ACTION ITEM.
Scan the entries below and return each line that contains "User".

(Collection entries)
Content starts
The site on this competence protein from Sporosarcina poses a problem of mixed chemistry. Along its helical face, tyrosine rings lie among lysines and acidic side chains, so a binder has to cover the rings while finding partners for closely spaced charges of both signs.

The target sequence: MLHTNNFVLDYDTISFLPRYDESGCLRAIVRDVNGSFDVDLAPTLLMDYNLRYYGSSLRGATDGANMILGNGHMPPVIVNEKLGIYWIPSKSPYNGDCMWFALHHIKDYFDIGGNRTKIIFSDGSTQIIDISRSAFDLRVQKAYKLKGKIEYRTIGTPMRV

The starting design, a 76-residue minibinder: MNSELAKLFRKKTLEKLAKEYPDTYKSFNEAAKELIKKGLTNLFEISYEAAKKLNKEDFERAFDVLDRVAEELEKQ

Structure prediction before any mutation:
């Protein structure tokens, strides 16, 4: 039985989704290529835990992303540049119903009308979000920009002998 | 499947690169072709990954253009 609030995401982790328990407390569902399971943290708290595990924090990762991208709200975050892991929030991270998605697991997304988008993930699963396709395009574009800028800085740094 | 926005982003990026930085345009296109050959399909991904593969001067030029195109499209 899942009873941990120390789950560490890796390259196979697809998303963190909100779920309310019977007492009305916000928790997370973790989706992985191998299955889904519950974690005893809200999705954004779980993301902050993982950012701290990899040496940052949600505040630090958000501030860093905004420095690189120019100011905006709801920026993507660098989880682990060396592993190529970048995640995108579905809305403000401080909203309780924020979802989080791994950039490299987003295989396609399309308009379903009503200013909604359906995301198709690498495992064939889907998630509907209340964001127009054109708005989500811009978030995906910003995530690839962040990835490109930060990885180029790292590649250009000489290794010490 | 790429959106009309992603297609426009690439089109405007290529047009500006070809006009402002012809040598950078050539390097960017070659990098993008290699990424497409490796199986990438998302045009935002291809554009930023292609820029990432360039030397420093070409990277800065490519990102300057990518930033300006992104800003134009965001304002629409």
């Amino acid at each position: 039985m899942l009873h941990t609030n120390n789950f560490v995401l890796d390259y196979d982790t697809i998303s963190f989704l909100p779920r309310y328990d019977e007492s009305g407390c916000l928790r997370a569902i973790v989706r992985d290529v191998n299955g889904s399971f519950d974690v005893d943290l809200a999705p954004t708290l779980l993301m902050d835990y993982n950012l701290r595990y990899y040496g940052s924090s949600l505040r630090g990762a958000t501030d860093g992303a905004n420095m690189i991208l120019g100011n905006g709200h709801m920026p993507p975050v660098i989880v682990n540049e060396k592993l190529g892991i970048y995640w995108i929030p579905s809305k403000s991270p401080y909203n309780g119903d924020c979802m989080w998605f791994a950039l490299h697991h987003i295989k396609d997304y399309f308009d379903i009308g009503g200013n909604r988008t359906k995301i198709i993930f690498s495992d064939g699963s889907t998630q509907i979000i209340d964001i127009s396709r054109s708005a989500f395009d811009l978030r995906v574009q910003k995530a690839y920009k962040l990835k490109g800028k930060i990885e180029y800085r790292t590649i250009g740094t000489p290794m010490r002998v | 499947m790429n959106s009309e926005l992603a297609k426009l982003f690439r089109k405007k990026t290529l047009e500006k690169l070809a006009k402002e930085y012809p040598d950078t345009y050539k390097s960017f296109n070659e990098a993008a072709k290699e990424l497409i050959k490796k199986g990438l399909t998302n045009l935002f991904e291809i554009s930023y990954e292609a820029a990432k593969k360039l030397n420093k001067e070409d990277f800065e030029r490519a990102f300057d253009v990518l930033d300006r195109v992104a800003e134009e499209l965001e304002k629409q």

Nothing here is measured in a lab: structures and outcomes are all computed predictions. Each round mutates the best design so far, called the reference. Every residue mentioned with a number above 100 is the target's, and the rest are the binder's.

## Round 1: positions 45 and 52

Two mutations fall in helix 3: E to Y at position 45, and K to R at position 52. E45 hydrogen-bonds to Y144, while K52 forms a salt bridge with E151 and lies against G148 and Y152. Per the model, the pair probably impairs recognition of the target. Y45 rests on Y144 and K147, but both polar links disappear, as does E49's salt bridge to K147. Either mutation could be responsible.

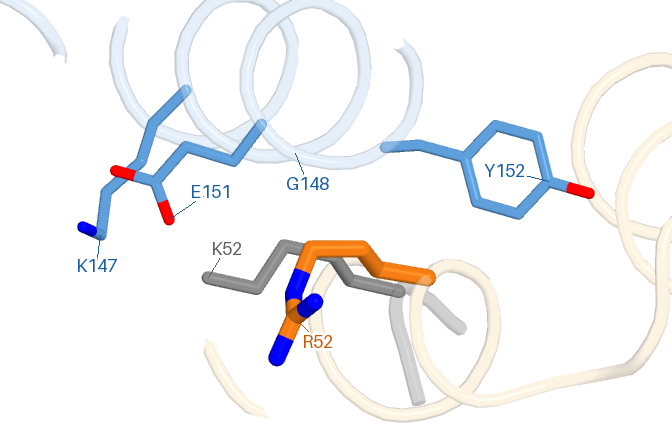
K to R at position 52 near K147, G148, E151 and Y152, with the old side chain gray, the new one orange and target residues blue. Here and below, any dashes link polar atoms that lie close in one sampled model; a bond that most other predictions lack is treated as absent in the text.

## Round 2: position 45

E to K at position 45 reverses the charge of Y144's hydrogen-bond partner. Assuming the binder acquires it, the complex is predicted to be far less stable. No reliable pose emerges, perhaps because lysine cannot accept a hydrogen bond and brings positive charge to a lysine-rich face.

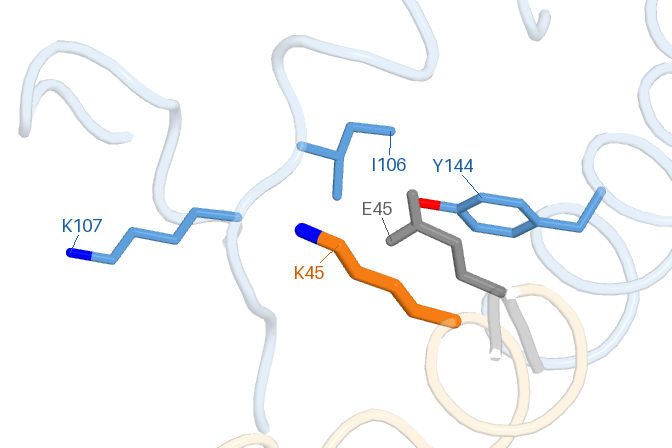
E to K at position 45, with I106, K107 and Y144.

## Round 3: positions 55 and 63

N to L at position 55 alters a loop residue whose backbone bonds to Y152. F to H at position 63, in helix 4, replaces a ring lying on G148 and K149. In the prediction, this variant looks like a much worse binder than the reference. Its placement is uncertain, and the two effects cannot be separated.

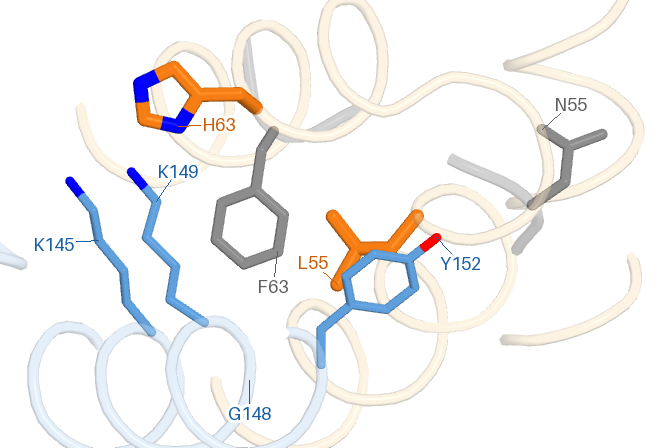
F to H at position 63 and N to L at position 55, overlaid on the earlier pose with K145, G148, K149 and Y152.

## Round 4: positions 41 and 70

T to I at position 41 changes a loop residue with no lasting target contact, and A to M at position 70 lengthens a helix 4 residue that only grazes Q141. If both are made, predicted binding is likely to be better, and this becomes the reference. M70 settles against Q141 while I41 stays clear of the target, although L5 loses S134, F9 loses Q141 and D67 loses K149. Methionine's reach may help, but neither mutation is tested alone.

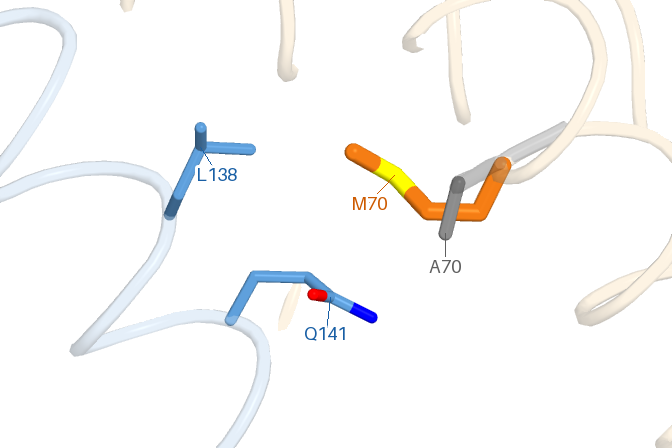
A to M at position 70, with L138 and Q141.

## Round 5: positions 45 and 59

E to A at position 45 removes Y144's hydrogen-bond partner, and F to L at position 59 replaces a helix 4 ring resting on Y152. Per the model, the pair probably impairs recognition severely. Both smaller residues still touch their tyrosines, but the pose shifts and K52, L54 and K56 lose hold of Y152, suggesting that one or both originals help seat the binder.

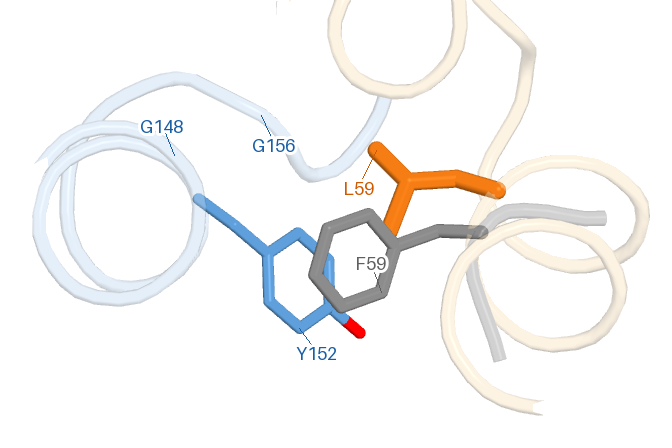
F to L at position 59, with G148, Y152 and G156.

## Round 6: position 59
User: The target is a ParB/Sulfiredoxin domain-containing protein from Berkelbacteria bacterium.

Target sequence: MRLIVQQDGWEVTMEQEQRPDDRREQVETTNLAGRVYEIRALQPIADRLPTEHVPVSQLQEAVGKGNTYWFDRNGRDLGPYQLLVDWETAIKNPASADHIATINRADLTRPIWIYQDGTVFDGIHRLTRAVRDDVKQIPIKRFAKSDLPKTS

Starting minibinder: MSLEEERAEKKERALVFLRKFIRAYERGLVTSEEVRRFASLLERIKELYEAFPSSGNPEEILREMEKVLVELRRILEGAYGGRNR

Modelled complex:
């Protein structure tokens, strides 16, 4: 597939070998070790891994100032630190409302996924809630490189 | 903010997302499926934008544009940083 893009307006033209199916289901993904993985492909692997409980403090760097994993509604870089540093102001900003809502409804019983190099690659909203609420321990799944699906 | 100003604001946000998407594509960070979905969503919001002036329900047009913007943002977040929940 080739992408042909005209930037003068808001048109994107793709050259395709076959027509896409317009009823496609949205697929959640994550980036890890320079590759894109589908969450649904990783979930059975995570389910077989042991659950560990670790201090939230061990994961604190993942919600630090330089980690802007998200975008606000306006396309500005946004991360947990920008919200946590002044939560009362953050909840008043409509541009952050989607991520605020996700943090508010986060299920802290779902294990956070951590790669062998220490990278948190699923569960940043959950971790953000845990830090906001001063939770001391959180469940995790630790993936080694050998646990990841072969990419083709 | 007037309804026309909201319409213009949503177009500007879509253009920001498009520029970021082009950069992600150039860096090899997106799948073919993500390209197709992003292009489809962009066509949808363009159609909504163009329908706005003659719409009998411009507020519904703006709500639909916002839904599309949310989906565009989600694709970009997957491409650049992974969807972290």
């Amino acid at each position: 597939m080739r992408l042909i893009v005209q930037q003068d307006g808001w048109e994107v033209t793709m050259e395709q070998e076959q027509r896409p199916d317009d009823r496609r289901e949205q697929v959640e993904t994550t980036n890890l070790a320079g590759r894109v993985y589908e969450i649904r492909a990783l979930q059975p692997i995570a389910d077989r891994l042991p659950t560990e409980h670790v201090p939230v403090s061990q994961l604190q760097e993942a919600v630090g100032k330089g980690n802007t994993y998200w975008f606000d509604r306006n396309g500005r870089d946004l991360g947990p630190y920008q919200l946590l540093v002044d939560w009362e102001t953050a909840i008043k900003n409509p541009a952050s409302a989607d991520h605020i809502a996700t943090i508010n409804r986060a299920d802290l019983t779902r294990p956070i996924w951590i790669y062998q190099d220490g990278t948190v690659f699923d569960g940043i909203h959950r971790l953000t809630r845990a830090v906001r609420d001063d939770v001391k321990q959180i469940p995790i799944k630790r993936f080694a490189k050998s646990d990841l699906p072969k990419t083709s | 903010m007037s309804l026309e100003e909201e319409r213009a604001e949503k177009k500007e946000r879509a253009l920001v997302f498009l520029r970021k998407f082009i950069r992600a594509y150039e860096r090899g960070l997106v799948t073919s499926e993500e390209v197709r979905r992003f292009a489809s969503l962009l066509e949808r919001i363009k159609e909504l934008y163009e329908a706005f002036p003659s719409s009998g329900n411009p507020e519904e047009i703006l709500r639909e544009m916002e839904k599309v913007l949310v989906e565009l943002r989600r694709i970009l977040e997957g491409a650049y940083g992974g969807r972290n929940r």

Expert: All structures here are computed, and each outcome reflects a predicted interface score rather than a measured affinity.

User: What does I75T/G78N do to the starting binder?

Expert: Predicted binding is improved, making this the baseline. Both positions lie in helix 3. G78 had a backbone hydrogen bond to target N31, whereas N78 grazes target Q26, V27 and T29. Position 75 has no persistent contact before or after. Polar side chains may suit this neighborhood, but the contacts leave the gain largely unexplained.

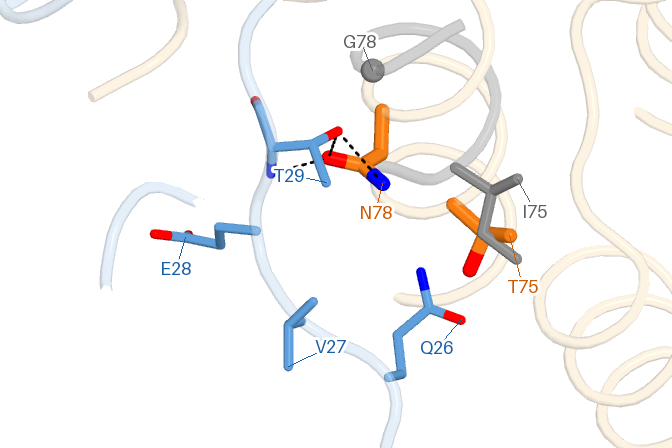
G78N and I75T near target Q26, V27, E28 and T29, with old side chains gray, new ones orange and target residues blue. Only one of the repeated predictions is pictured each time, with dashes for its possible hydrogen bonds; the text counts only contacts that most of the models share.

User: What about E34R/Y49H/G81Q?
Content ends
OUTPUT OF THE TASK.
User: The target is a ParB/Sulfiredoxin domain-containing protein from Berkelbacteria bacterium.
User: What does I75T/G78N do to the starting binder?
User: What about E34R/Y49H/G81Q?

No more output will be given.